For the listing below, output exactly the lines from the line with "At the start, binder" up to and including the line with "F48E laid onto", and no other lines.
EXTRACTED ENTRIES: Begin
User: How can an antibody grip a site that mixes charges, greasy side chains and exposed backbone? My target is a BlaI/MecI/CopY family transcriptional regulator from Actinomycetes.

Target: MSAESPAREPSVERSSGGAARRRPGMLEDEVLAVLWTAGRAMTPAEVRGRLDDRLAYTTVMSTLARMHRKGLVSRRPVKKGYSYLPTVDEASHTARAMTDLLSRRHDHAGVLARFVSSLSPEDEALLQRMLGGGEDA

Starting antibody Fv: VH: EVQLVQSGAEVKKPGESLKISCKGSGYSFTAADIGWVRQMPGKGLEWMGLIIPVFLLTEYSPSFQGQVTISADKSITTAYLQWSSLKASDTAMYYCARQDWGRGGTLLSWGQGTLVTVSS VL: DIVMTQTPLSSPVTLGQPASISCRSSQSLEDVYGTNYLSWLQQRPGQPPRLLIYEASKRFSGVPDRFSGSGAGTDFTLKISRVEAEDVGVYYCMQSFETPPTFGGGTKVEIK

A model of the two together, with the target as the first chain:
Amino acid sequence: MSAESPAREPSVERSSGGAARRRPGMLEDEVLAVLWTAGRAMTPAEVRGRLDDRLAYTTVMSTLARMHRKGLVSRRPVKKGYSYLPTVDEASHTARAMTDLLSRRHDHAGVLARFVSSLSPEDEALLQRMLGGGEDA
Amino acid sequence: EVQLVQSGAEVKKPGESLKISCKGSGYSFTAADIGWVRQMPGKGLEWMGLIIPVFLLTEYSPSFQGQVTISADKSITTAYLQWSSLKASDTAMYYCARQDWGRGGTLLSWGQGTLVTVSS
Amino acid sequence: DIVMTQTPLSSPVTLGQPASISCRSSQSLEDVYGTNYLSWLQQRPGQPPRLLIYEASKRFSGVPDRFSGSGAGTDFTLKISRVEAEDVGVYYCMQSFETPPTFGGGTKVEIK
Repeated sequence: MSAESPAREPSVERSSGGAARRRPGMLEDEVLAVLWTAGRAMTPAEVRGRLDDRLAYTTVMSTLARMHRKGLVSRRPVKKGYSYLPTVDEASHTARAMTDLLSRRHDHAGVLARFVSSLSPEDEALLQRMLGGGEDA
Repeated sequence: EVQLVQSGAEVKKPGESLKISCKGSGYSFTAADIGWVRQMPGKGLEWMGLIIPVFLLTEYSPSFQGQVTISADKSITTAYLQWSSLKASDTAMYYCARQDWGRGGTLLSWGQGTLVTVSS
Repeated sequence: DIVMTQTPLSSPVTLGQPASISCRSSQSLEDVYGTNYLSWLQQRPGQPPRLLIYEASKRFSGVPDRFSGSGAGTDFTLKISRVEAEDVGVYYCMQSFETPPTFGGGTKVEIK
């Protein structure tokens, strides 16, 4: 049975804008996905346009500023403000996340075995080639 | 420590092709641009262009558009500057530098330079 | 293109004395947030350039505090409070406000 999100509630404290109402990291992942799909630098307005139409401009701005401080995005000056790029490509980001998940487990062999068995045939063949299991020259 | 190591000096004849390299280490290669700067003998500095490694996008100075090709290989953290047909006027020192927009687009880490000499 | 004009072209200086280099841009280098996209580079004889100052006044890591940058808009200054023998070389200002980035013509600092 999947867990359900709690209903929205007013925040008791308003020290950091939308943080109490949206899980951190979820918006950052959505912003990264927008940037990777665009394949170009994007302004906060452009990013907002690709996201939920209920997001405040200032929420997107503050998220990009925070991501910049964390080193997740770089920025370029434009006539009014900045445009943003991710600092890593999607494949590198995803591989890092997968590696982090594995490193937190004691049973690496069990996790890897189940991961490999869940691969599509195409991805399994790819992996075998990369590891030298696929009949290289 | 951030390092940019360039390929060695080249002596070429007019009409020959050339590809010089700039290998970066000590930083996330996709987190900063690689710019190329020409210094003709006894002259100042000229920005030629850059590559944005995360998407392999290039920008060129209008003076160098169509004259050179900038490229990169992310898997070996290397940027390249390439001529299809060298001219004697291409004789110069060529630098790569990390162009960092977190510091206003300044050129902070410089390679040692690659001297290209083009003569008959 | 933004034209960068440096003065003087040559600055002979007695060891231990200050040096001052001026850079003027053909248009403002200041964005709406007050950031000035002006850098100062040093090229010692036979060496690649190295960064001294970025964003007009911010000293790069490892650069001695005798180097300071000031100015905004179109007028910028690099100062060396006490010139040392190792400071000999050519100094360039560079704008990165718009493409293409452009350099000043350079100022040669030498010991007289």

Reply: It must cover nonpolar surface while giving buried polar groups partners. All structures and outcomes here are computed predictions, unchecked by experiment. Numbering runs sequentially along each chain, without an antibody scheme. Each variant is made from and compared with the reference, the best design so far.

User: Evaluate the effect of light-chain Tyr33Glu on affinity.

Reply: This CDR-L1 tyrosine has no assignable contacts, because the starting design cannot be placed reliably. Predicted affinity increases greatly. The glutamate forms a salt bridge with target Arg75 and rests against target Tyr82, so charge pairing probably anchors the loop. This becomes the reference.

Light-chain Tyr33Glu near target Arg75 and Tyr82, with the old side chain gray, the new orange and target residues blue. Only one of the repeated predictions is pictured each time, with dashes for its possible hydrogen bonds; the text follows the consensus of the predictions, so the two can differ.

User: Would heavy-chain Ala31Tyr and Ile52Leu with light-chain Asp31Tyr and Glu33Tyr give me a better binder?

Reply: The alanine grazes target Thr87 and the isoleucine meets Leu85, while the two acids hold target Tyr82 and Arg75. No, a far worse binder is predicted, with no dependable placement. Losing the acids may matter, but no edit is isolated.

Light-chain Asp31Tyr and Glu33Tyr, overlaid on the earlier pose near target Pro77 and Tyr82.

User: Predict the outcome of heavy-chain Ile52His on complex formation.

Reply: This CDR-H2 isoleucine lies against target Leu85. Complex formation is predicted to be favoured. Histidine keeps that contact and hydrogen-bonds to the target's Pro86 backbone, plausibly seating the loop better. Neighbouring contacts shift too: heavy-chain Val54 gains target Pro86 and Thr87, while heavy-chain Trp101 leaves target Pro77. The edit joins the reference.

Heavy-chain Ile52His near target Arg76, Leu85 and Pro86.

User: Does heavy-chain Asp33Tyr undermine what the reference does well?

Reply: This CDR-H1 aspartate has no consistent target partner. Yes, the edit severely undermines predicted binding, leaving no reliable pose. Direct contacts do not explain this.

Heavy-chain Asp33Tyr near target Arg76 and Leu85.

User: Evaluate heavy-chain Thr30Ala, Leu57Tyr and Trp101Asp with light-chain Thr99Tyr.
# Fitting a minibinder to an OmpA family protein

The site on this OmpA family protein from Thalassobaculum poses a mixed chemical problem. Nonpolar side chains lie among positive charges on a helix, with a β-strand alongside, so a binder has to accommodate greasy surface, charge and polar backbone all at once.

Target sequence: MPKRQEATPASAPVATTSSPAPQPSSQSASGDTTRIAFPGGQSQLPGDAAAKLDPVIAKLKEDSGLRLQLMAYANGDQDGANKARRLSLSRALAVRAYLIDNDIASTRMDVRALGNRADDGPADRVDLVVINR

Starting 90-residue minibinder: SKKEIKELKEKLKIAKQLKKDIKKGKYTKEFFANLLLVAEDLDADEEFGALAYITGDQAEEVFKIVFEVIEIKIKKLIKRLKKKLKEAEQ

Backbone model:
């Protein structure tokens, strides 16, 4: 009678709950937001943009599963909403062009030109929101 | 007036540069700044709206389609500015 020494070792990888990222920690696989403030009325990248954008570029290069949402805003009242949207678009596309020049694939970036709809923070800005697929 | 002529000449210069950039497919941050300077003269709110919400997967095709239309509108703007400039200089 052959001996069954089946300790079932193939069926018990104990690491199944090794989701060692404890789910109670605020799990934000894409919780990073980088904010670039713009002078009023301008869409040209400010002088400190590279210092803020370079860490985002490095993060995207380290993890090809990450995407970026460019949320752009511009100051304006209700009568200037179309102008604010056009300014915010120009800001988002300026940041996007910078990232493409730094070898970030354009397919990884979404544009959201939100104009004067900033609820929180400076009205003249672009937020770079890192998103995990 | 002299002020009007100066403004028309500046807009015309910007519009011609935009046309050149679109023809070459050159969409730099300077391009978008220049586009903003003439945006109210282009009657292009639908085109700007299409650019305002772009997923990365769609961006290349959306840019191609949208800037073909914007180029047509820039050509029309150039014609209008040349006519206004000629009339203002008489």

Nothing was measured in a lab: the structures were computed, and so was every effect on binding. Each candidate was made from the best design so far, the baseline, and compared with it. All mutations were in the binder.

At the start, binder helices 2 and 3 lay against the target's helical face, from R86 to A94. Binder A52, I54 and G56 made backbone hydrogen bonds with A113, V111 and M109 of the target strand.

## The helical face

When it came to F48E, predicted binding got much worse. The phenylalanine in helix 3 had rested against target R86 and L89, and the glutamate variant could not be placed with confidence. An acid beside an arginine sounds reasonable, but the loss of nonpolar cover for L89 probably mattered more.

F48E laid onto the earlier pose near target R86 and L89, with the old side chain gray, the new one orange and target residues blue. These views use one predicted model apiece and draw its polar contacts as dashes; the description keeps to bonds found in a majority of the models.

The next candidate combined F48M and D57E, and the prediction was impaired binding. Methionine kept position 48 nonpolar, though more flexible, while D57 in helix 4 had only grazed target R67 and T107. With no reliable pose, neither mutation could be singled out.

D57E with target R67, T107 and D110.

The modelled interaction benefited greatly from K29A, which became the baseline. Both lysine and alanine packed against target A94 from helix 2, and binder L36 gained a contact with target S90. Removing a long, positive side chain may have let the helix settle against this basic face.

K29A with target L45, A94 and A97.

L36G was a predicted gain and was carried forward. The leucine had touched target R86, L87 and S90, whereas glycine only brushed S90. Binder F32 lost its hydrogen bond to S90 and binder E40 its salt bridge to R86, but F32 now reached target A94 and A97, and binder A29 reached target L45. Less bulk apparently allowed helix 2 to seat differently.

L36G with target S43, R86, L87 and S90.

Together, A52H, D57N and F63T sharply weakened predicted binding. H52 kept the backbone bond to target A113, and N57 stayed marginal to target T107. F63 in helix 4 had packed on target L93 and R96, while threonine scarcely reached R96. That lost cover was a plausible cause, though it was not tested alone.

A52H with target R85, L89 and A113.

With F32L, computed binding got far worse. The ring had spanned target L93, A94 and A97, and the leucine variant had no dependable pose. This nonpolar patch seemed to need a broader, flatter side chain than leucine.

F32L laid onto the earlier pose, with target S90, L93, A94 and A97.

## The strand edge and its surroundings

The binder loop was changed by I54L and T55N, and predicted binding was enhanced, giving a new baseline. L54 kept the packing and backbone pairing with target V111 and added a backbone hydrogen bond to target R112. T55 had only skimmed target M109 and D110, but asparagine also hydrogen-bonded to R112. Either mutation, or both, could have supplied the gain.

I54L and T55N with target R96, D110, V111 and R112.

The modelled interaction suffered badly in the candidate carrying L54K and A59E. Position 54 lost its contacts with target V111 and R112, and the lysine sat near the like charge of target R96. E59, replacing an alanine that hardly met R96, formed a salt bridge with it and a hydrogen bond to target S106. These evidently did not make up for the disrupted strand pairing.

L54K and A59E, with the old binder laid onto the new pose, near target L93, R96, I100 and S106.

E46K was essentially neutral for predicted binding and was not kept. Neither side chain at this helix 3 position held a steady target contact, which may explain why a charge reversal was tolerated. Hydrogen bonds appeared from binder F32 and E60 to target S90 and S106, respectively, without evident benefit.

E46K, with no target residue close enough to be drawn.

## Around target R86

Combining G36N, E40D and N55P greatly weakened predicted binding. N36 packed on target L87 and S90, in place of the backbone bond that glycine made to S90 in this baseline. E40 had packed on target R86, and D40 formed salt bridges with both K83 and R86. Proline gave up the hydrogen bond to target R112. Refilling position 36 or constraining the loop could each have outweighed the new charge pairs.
EXTRACTED ENTRIES: End
| SOLUTION FOR THIS EXERCISE |
At the start, binder helices 2 and 3 lay against the target's helical face, from R86 to A94. Binder A52, I54 and G56 made backbone hydrogen bonds with A113, V111 and M109 of the target strand.

## The helical face

When it came to F48E, predicted binding got much worse. The phenylalanine in helix 3 had rested against target R86 and L89, and the glutamate variant could not be placed with confidence. An acid beside an arginine sounds reasonable, but the loss of nonpolar cover for L89 probably mattered more.

F48E laid onto the earlier pose near target R86 and L89, with the old side chain gray, the new one orange and target residues blue. These views use one predicted model apiece and draw its polar contacts as dashes; the description keeps to bonds found in a majority of the models.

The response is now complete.